Durante más de tres meses, un equipo integrado por el Ministerio de Defensa, las Fuerzas Militares, la Policía Nacional y especialistas en distintas áreas ha trabajado en la estructuración del proyecto denominado Escudo Nacional Antidrones. La iniciativa busca desarrollar capacidades para enfrentar el uso de aeronaves no tripuladas por parte de organizaciones criminales y forma parte de una estrategia más amplia orientada a fortalecer los sistemas de defensa y seguridad del país.
El programa, cuyo costo estimado alcanza los 6,2 billones de pesos, surge en respuesta al incremento del uso de drones en actividades ilícitas asociadas a estructuras narcotraficantes y grupos armados. La propuesta plantea la incorporación de tecnologías capaces de detectar, anticipar y neutralizar estos dispositivos, en un intento por reducir su impacto en operaciones ilegales y en escenarios de confrontación armada.

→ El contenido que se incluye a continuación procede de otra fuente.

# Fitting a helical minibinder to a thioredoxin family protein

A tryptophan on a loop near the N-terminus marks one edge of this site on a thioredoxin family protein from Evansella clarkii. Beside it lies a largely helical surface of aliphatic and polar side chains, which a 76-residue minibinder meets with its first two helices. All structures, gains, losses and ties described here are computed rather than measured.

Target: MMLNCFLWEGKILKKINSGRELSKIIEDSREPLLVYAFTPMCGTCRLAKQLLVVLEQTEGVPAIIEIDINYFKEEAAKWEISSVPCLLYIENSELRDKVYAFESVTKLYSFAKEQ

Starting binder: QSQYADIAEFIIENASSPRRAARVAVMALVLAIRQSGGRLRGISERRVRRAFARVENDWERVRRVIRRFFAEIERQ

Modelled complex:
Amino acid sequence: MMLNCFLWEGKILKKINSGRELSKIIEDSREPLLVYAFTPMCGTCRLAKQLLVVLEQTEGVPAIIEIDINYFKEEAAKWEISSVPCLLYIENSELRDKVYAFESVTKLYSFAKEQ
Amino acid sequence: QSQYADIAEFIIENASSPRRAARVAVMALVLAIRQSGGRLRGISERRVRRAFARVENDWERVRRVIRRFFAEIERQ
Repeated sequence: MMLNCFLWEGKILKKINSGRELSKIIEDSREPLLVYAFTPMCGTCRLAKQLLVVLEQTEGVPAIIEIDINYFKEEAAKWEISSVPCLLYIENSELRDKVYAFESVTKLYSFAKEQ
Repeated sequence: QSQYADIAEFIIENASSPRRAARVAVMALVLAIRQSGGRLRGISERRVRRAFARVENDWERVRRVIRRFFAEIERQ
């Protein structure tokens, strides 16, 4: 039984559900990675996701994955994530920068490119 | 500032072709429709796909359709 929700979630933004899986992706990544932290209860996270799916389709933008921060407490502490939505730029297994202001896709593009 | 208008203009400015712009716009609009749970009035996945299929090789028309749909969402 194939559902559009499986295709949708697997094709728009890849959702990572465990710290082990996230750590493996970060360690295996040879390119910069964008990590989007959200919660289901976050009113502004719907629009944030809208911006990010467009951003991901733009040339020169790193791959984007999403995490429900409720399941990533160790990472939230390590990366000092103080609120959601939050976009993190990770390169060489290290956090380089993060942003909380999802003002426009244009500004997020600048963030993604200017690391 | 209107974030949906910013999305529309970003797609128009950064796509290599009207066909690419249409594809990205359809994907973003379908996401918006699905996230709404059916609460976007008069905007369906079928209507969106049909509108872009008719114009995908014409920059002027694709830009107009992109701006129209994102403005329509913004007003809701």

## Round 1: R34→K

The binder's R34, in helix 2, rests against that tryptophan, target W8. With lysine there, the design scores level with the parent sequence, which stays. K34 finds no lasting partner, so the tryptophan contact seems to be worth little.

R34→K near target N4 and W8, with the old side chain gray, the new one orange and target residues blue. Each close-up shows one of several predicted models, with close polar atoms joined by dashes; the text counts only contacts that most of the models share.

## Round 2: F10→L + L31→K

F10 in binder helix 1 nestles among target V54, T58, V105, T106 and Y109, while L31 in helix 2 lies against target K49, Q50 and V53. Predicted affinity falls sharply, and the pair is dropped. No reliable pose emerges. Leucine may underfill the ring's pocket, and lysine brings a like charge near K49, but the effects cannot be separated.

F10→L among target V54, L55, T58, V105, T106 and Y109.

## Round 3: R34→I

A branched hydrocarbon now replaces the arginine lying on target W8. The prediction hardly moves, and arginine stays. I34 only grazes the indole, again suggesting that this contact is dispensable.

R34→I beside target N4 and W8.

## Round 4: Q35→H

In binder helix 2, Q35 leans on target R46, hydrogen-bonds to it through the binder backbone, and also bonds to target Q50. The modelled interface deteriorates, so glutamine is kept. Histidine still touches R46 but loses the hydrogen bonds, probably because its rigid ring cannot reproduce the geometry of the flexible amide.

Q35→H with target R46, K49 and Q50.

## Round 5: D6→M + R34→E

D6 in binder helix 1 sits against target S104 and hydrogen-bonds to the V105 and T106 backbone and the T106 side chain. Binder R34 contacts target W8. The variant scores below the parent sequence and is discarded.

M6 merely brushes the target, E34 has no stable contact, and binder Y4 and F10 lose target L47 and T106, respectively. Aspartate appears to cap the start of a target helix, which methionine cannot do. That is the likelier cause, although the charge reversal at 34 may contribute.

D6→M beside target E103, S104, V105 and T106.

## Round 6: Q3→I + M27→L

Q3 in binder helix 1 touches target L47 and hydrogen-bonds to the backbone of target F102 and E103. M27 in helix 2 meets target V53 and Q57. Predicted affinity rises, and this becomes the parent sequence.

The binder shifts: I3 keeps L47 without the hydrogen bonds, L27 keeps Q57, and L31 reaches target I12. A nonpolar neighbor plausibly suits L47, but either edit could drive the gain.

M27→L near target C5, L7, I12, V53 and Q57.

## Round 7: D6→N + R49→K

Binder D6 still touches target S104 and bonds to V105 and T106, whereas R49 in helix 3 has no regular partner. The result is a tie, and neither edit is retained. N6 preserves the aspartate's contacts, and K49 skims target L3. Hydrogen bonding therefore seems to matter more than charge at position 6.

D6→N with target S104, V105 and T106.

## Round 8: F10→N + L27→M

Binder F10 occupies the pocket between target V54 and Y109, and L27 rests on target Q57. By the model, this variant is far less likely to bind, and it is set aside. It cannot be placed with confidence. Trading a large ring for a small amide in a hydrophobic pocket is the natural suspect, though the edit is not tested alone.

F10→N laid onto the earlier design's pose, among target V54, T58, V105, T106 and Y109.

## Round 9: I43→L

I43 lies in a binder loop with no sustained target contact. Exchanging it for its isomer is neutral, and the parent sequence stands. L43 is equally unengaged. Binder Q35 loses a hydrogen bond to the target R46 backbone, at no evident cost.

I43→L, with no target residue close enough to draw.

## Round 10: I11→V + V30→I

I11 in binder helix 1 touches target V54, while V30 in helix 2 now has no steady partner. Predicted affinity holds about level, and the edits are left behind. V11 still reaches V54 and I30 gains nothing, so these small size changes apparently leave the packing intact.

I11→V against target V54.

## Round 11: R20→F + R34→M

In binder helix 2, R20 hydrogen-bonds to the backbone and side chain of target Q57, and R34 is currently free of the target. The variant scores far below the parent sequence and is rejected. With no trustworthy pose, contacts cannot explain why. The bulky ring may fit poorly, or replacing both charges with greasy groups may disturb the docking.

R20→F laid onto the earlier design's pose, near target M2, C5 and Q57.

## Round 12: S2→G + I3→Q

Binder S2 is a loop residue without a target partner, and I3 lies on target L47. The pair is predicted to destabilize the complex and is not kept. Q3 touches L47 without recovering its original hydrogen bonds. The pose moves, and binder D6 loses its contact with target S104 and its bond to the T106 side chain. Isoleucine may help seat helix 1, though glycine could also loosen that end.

El interés internacional no tardó en aparecer. Desde que el proyecto fue socializado el pasado 16 de enero, delegaciones colombianas han visitado ocho países —Qatar, Turquía, República Checa, Alemania, Francia, España, Estados Unidos y Reino Unido— para conocer de primera mano distintas soluciones tecnológicas en materia de defensa. En esas visitas se revisaron sistemas vinculados con vehículos blindados, aeronaves, municiones, armamento, drones y plataformas de defensa antidrones.
Un sistema antidrones. Foto:Cortesía
En paralelo, el proyecto ha despertado el interés de gobiernos y empresas del sector. Hasta ahora, 21 países han manifestado su disposición de presentar alternativas tecnológicas para enfrentar el uso de drones por parte de organizaciones criminales. A ese proceso se han vinculado 115 compañías internacionales invitadas por el Ministerio de Defensa para exponer soluciones y participar en el desarrollo del sistema.

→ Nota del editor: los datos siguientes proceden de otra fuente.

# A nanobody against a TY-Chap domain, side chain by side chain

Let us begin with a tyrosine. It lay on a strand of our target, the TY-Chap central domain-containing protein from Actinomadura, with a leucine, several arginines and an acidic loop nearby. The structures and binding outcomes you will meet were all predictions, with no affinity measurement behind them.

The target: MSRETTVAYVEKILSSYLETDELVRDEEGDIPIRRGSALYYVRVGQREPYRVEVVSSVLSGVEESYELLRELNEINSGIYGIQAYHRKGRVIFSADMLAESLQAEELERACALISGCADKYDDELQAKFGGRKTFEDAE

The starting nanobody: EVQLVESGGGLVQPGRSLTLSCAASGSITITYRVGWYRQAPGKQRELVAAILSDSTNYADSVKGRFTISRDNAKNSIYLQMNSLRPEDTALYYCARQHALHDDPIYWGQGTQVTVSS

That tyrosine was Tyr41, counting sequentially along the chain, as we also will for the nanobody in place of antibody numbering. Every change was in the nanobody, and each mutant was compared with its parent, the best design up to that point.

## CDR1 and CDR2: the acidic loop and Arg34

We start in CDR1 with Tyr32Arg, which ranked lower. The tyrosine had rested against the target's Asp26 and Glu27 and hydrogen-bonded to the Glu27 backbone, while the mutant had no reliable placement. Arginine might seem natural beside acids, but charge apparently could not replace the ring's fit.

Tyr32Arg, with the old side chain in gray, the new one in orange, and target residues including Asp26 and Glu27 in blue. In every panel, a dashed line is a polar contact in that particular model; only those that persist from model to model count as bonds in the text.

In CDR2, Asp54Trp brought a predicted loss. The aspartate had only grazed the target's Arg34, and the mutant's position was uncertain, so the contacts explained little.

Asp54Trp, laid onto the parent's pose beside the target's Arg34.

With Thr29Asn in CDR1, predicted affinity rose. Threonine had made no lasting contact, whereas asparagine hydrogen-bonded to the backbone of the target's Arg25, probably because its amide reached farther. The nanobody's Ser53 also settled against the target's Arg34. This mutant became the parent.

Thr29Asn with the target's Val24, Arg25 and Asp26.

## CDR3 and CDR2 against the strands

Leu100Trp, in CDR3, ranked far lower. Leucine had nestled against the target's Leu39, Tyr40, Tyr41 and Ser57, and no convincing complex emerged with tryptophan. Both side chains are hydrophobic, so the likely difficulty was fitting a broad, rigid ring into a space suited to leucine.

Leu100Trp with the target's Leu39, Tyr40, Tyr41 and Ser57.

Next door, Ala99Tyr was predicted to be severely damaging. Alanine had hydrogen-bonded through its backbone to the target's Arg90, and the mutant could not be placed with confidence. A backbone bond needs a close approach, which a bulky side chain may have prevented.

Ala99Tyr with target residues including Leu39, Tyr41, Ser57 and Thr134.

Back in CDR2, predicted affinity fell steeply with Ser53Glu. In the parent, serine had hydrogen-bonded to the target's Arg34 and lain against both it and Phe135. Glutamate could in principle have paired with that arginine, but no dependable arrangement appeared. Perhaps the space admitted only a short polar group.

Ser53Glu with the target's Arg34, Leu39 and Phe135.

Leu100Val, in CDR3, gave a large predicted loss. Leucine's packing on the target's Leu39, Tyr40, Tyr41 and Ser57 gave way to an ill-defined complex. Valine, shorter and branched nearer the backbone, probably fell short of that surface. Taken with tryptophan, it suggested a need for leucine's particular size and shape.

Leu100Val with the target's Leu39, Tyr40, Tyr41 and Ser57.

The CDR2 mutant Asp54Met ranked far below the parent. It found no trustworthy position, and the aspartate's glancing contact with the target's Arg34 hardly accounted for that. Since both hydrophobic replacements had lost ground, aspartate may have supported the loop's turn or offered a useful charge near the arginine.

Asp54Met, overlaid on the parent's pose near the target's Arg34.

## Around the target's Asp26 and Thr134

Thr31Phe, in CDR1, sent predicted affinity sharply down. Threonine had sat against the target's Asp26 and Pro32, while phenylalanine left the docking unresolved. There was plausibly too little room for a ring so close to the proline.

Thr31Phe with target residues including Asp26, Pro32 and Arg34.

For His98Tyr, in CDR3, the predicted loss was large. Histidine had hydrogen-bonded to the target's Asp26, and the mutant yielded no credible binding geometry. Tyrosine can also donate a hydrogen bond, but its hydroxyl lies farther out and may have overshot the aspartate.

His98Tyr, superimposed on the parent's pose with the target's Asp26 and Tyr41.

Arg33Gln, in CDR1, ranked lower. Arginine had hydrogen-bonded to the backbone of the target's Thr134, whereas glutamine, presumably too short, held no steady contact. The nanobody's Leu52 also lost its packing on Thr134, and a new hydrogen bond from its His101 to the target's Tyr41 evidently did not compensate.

El cronograma contempla que entre el 23 de marzo y el 10 de abril se realicen las primeras demostraciones técnicas. Durante ese período se evaluarán equipos y plataformas capaces de identificar la presencia de drones, anticipar su trayectoria y neutralizar su funcionamiento en distintos escenarios operacionales.
De acuerdo con el ministro de Defensa, Pedro Sánchez Suárez, la prioridad es avanzar con rapidez en esta primera fase del proyecto. La implementación del Escudo Nacional Antidrones, explicó, busca incorporar herramientas que permitan reducir riesgos para la población y para la Fuerza Pública en zonas donde se ha documentado el uso de estos dispositivos.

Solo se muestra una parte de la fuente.